━━━ DATA IN THIS EXERCISE

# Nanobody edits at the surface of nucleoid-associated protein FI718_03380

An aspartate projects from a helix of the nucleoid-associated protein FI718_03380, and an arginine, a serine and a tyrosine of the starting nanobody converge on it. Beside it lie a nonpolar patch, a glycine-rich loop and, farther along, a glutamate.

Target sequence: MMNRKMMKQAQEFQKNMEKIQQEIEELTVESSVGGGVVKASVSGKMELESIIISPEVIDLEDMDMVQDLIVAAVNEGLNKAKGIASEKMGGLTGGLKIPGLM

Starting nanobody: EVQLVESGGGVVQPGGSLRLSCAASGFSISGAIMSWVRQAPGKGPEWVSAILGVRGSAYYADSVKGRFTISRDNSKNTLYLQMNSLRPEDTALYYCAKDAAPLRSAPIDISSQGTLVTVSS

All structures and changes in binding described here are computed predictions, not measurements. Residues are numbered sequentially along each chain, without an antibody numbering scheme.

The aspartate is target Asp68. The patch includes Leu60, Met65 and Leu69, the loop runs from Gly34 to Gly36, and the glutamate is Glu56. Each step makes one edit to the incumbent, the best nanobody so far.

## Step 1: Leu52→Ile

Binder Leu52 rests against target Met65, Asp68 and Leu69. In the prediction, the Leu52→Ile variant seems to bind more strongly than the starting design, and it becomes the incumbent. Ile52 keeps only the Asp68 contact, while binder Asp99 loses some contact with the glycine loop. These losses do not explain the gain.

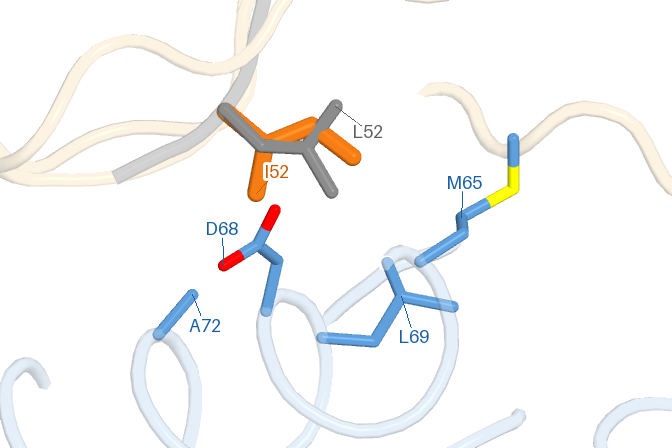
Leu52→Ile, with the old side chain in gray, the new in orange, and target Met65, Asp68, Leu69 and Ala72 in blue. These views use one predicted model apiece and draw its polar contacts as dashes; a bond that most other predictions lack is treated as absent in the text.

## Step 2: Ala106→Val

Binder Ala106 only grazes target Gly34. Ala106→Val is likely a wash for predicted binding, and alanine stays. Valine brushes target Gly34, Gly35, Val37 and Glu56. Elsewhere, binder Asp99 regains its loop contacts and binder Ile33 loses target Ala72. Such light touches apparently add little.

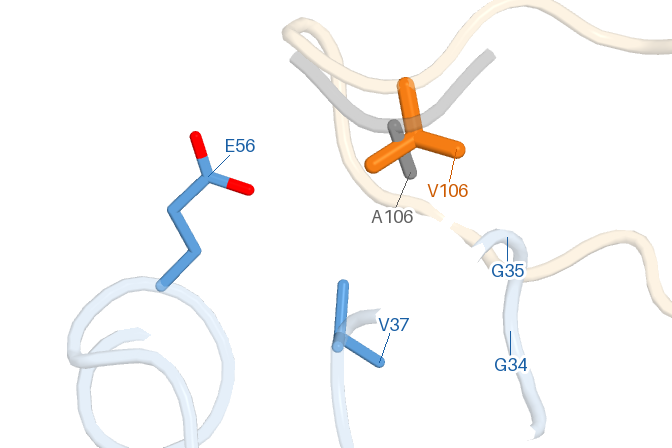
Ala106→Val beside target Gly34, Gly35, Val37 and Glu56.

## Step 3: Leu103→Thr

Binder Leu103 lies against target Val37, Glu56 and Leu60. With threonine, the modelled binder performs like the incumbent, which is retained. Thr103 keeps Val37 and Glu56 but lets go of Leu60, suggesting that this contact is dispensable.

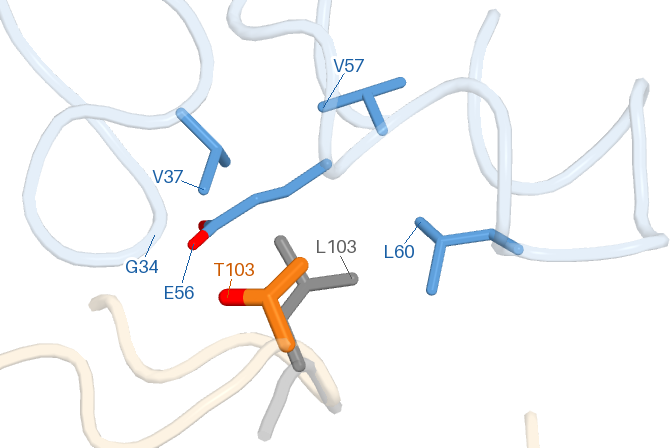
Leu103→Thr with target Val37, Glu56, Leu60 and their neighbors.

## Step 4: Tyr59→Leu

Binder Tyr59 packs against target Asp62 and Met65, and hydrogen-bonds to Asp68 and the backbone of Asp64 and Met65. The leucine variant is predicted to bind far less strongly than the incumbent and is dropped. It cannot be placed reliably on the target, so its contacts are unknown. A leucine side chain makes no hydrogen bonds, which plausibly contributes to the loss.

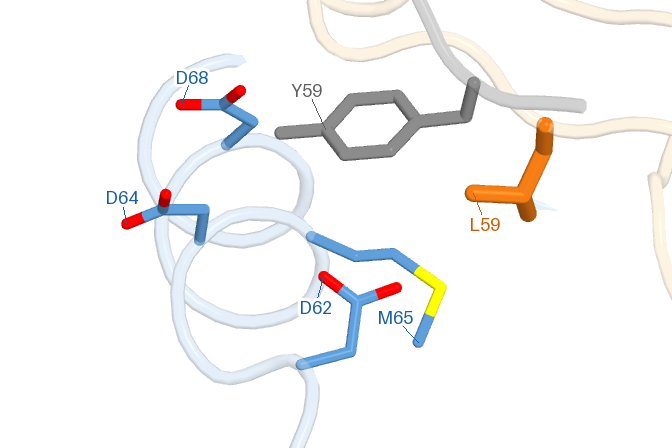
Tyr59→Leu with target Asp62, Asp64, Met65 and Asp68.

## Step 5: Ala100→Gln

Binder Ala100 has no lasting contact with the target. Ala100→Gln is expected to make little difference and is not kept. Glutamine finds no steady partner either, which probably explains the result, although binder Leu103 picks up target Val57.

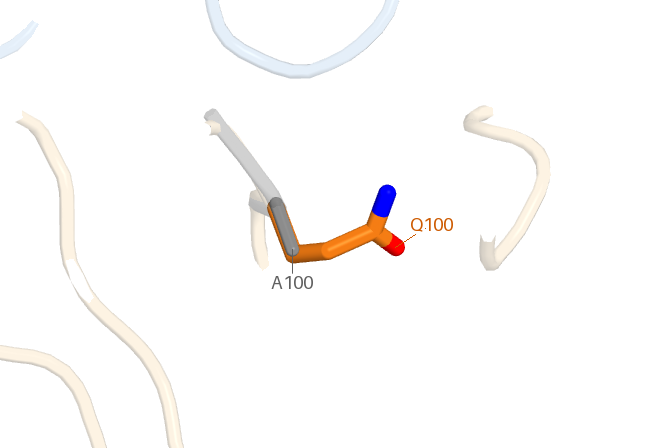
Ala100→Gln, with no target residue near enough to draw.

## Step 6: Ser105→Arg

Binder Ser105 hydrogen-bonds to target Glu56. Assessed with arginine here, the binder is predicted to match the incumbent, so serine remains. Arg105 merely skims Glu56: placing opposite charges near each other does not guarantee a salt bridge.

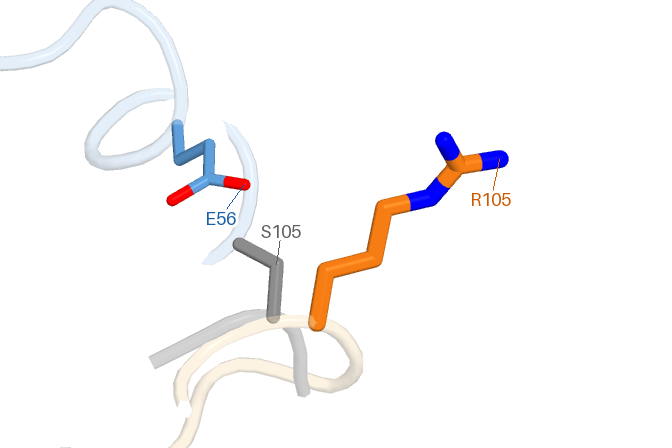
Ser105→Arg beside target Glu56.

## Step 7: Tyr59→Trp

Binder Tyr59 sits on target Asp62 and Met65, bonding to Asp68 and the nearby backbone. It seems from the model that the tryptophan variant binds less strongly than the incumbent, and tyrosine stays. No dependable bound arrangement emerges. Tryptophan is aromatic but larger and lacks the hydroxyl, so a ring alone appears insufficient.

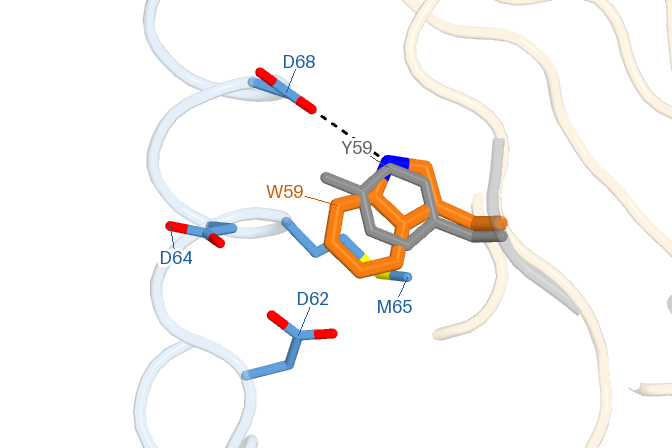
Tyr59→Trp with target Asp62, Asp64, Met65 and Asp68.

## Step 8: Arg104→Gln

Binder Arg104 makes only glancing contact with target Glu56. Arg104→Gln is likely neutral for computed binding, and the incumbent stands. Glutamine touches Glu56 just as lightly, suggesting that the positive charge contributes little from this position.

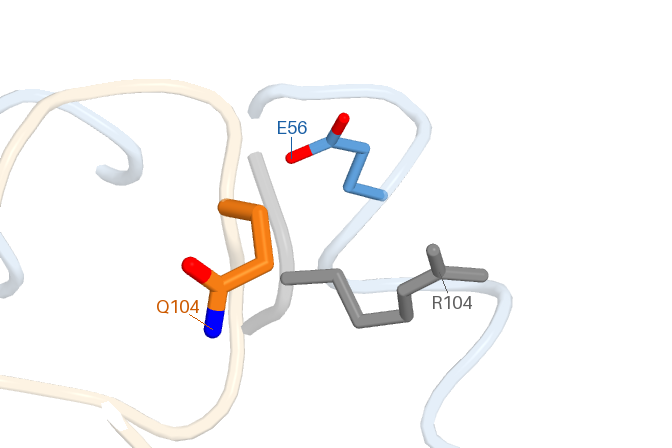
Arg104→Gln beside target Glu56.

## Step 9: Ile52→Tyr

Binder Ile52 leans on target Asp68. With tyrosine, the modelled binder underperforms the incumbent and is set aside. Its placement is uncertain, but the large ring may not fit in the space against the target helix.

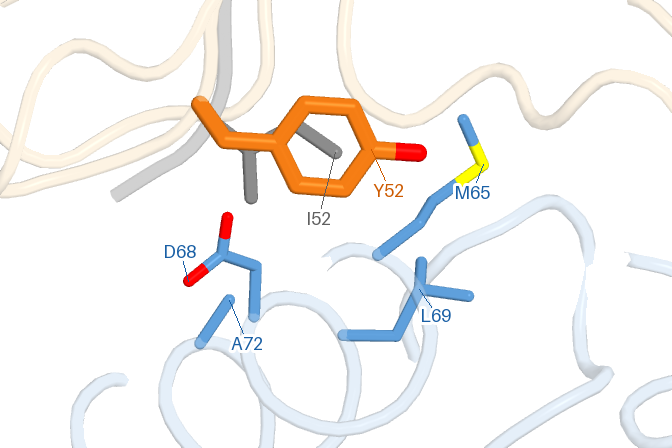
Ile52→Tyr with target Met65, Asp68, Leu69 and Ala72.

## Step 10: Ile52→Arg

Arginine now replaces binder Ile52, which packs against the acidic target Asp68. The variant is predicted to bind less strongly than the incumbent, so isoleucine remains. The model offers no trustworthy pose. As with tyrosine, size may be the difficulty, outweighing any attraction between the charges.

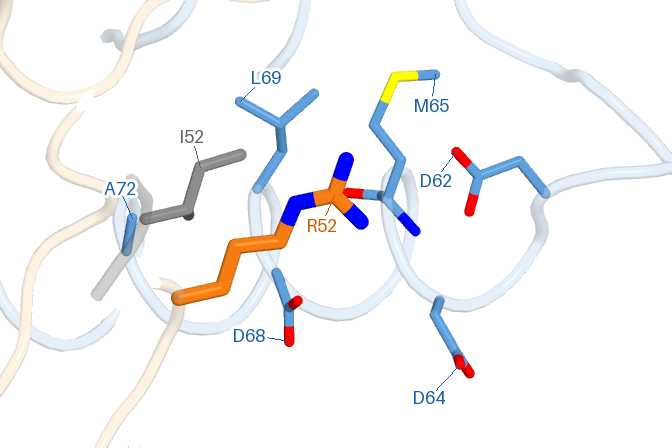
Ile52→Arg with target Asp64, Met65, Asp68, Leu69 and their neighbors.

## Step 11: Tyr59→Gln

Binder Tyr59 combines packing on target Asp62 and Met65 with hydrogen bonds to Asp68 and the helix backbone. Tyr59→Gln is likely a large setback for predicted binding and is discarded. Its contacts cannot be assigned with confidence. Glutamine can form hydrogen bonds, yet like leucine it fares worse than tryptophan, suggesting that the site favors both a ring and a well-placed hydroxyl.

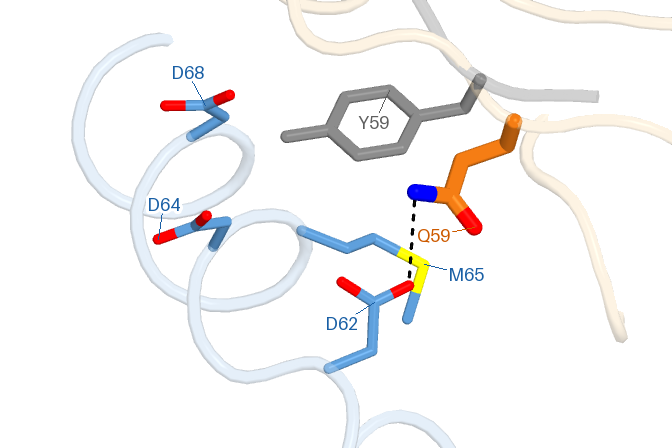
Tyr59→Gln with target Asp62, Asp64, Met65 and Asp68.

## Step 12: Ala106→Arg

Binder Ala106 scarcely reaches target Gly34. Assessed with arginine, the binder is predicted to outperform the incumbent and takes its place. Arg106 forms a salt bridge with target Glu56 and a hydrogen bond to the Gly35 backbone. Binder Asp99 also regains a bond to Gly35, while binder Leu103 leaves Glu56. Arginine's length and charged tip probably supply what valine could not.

━━━━━━

* _EXERCISE AIM_
Within the listing above, find the line containing "## Step 10: Ile52→Arg" and the line containing "## Step 11: Tyr59→Gln". Transcribe them and everything between them exactly, leaving out the pictures.

* _EXPECTED ANSWER_
## Step 10: Ile52→Arg

Arginine now replaces binder Ile52, which packs against the acidic target Asp68. The variant is predicted to bind less strongly than the incumbent, so isoleucine remains. The model offers no trustworthy pose. As with tyrosine, size may be the difficulty, outweighing any attraction between the charges.

Ile52→Arg with target Asp64, Met65, Asp68, Leu69 and their neighbors.

## Step 11: Tyr59→Gln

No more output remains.